Putting everything together.
If you're using a new case the offsets the motherboard mounts to may be in a plastic bag. The offsets are like small screws with a tall nut instead of a screw head. If you buy a new case it may have more screw holes for offsets that you need in different patterns to match different board standards. The offsets just screw in & do not have to be super tight [the sheet metal may be too thin to get them super tight without damaging the threads] -- I just make sure they're snug using a pair of pliers. At any rate, look at the board's mounting holes and look at the installed offsets and they should match. You'll want to install the case fans, with the exception of any fans on the rear case panel, and then usually the power supply. The power supply is heavier, so you don't want to slip and drop it on the board. If it uses modular cables you want to plug in the ones you'll use before you mount the supply using 4 screws at the rear of the case -- it's easier. If the motherboard uses a separate I/O plate, you want to pop that into place. And if you're using water cooling, it *may* be easier to mount the radiator now -- they generally mount using precut holes for fans in the case. And depending on the case design, it may be easier to mount any 2.5, 3.5, &/or optical drives now.

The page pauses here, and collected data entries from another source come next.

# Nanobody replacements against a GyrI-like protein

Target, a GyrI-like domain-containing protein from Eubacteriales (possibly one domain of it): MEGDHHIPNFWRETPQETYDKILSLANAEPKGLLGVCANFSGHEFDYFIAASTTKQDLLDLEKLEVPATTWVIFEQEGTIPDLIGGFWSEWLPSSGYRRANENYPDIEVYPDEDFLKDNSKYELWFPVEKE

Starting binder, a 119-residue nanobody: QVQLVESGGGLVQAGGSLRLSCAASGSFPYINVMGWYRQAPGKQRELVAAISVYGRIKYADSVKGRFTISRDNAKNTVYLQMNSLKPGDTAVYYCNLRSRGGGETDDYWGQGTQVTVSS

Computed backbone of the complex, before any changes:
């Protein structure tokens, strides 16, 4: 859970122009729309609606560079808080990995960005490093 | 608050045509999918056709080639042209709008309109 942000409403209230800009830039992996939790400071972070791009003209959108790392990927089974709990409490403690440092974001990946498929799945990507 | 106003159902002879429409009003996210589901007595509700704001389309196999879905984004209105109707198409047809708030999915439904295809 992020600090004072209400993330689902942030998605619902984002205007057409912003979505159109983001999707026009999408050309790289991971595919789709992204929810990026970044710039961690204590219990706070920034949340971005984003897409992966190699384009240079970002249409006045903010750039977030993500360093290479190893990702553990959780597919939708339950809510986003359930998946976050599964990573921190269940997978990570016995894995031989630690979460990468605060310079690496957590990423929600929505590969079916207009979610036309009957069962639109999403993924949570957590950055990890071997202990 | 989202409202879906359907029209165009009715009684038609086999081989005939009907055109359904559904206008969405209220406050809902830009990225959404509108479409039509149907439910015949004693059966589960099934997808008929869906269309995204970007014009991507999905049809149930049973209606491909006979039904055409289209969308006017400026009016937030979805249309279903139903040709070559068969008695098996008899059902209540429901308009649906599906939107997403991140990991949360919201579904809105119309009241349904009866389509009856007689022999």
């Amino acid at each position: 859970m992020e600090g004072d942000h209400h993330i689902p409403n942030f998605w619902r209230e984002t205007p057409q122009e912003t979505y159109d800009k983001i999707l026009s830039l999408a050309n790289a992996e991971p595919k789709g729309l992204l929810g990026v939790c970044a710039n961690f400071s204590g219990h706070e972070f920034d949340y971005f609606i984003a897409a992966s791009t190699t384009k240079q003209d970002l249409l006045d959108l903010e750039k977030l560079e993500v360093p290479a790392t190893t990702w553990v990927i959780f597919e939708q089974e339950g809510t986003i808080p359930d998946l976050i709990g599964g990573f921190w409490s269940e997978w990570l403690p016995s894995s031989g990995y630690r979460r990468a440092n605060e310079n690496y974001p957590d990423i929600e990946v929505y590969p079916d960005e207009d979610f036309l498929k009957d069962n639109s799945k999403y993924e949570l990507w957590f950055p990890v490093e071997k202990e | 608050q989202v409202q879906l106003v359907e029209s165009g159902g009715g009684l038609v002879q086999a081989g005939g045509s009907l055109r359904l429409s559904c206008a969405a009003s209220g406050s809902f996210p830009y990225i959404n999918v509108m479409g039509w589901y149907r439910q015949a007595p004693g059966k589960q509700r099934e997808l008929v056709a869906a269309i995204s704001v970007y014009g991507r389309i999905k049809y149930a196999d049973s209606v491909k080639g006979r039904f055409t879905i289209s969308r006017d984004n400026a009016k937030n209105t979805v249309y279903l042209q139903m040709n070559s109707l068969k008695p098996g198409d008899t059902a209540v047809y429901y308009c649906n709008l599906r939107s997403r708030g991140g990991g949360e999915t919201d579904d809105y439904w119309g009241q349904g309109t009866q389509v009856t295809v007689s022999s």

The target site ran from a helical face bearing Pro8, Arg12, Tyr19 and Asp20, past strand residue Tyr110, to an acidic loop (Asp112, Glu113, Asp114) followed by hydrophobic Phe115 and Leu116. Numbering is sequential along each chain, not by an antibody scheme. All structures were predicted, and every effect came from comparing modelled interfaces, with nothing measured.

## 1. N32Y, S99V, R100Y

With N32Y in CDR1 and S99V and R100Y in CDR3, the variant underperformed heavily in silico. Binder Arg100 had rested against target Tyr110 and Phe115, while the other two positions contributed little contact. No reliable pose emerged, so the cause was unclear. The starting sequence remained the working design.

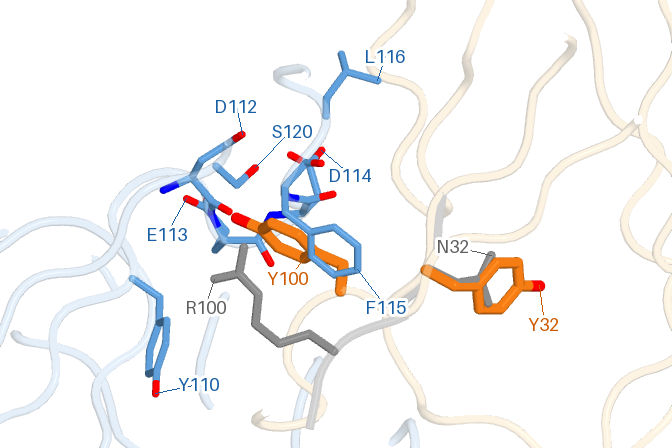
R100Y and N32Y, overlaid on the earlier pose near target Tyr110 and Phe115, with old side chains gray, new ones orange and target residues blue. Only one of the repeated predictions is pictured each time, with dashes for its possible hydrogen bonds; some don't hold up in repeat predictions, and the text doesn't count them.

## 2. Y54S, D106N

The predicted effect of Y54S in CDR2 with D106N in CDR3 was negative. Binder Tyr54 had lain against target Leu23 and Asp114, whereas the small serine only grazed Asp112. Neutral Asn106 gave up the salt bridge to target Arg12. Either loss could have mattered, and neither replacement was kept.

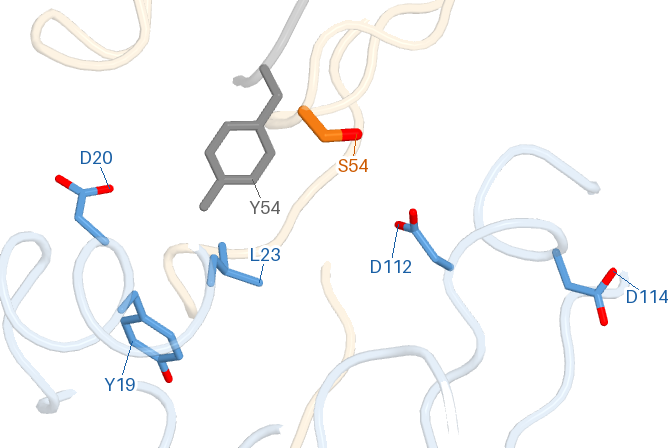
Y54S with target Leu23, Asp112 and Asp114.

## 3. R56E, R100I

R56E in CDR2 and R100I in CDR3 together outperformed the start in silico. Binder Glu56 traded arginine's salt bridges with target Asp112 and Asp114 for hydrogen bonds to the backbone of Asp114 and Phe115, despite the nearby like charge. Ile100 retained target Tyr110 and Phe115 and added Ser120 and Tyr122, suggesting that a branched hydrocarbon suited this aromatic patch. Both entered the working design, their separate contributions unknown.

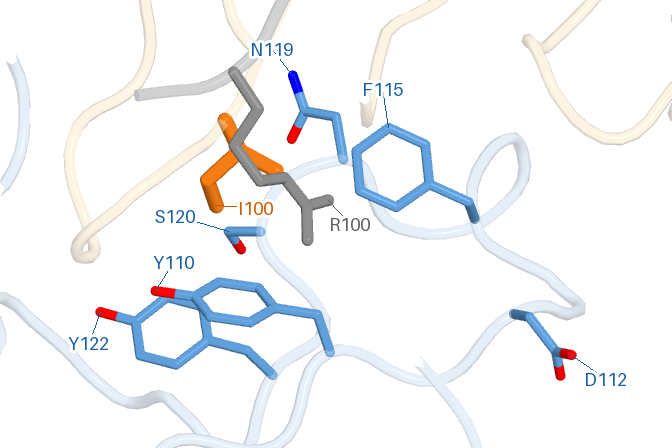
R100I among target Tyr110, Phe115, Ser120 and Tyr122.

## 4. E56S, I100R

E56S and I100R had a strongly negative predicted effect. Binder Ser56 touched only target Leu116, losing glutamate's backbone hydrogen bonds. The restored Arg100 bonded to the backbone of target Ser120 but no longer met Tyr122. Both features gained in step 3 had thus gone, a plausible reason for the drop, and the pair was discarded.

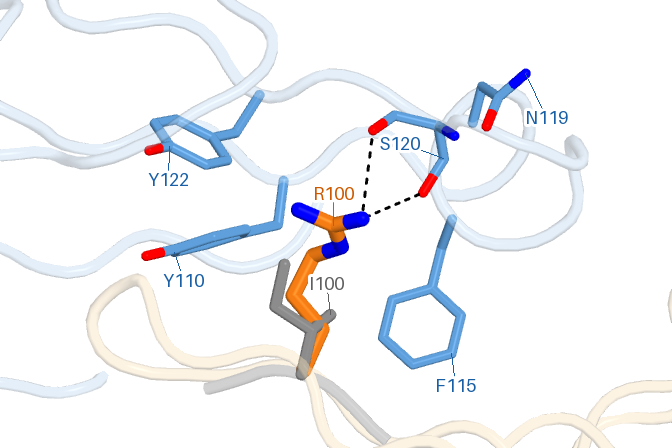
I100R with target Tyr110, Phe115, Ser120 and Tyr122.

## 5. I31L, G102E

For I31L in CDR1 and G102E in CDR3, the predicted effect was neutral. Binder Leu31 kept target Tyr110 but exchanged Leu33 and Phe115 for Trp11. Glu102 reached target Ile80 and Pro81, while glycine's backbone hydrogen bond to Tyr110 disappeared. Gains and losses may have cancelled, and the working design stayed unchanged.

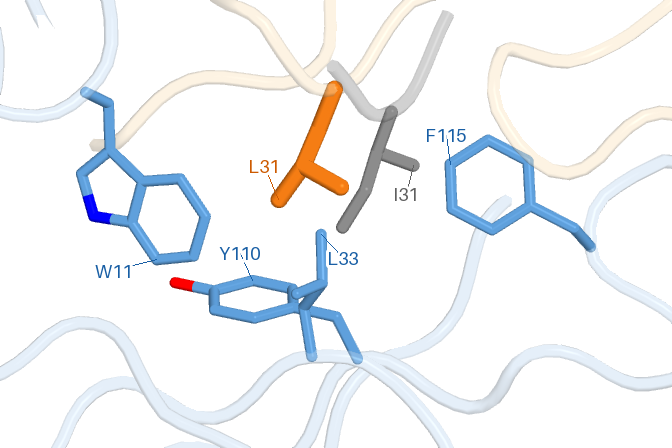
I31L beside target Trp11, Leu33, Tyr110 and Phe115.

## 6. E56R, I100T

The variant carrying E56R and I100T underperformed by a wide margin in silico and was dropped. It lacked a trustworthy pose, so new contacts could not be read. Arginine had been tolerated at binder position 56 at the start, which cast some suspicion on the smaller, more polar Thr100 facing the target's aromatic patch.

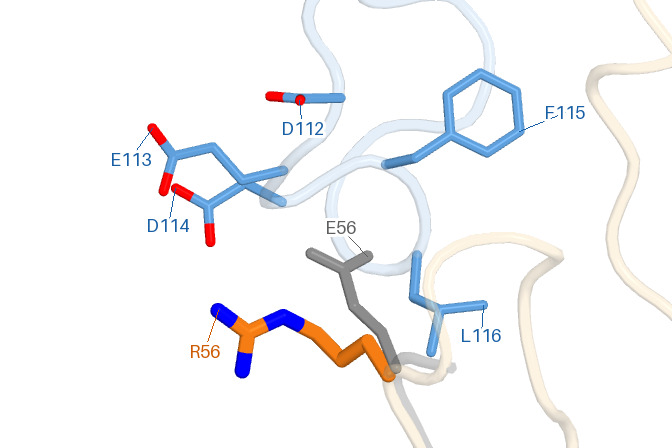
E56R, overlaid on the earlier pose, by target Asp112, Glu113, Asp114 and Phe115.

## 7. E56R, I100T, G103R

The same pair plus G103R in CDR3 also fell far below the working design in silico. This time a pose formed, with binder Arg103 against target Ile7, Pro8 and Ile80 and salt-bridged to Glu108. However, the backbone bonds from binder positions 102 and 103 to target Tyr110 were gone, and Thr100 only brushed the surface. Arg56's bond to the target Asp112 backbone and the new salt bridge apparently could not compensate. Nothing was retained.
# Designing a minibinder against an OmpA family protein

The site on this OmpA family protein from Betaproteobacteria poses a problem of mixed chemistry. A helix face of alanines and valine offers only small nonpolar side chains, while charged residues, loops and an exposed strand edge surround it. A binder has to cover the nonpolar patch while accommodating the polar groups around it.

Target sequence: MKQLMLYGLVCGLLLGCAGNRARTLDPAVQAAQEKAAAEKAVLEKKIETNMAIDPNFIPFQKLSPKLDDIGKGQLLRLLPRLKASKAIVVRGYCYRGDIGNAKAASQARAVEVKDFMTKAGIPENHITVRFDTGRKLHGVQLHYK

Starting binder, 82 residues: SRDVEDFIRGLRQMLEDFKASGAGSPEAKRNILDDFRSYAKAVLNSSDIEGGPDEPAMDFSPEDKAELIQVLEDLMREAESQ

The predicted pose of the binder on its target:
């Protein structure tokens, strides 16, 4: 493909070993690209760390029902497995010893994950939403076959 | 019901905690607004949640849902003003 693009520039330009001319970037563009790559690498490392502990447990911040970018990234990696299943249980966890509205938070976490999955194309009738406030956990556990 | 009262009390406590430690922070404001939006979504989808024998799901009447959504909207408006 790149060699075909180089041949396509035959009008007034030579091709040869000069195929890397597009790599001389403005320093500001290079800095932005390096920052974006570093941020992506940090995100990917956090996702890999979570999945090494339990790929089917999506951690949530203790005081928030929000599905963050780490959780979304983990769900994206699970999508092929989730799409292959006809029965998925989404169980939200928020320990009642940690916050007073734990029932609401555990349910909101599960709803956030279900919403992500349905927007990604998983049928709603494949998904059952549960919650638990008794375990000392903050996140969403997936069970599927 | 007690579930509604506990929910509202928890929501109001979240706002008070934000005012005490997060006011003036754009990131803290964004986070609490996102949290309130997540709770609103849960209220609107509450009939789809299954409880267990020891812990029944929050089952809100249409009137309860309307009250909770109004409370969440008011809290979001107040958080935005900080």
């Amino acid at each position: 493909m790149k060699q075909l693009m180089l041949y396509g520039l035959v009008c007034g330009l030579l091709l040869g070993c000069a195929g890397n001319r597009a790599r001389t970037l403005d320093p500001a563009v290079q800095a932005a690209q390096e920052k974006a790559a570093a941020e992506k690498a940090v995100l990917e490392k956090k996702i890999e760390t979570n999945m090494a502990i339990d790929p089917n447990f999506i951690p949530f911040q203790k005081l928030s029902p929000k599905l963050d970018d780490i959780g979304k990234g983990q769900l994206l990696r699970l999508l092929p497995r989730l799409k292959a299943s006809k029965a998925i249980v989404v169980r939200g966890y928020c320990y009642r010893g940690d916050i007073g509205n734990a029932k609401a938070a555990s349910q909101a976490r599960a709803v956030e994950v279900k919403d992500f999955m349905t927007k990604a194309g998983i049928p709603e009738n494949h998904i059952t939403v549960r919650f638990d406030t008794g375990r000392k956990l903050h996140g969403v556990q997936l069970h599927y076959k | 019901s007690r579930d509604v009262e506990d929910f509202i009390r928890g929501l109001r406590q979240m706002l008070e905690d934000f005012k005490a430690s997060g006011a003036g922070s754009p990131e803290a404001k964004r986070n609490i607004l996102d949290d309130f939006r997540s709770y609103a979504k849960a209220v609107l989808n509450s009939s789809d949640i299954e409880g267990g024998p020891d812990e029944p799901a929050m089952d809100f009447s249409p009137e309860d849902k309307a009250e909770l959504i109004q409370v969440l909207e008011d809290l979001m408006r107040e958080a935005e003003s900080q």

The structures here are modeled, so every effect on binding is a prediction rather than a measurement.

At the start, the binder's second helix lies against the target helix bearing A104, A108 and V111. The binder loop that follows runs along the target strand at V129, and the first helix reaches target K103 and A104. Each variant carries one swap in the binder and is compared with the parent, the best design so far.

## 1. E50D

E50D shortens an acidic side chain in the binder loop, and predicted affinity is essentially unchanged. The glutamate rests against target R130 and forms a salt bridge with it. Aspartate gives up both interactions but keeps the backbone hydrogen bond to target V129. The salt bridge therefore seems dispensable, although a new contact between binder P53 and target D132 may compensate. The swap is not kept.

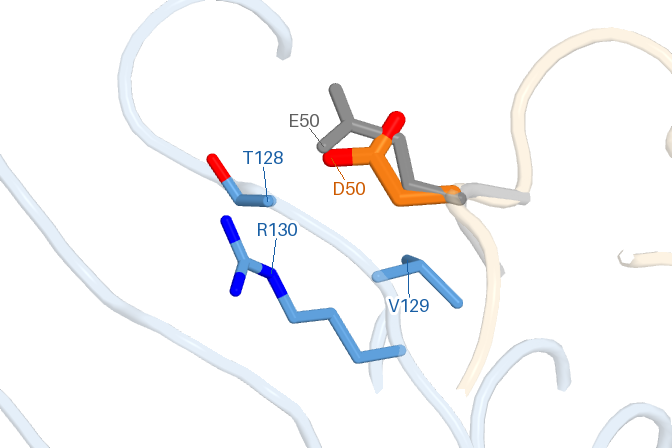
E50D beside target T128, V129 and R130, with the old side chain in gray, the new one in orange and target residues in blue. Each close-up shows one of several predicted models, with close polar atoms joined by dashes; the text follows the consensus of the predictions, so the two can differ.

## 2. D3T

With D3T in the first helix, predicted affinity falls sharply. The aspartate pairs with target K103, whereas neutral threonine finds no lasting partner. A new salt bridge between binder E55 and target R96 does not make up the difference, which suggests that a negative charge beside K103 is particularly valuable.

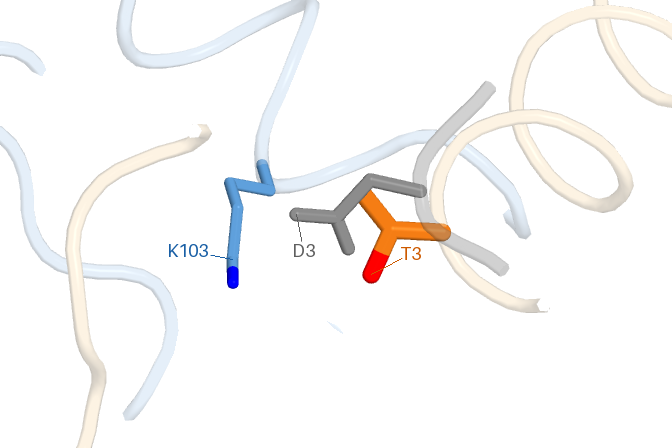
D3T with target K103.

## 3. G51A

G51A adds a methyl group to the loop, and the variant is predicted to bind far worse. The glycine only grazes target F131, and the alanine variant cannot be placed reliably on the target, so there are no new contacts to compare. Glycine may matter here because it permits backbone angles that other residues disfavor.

Next carefully inspect the motherboard for any damage or manufacturing defects, e.g., check the CPU socket for extra plastic from the molding process. Assuming everything looks good, & in any order, install the CPU, any M2 drives, RAM, and as necessary, the backplate for the CPU cooler. If you're going to use an air cooler for the CPU, it may be easier to install it now rather than when the board's mounted, depending on how big the air cooler is. Note that there are usually 4 RAM slots, but most people buy a set of 2 sticks of RAM. Check the motherboard manual for which slots to use. Note also, the number and speed of M2 sockets varies, plus using one or two of the available sockets often results in reduced speeds for one or more pci card slots. Read the manual to help determine which M2 sockets you use.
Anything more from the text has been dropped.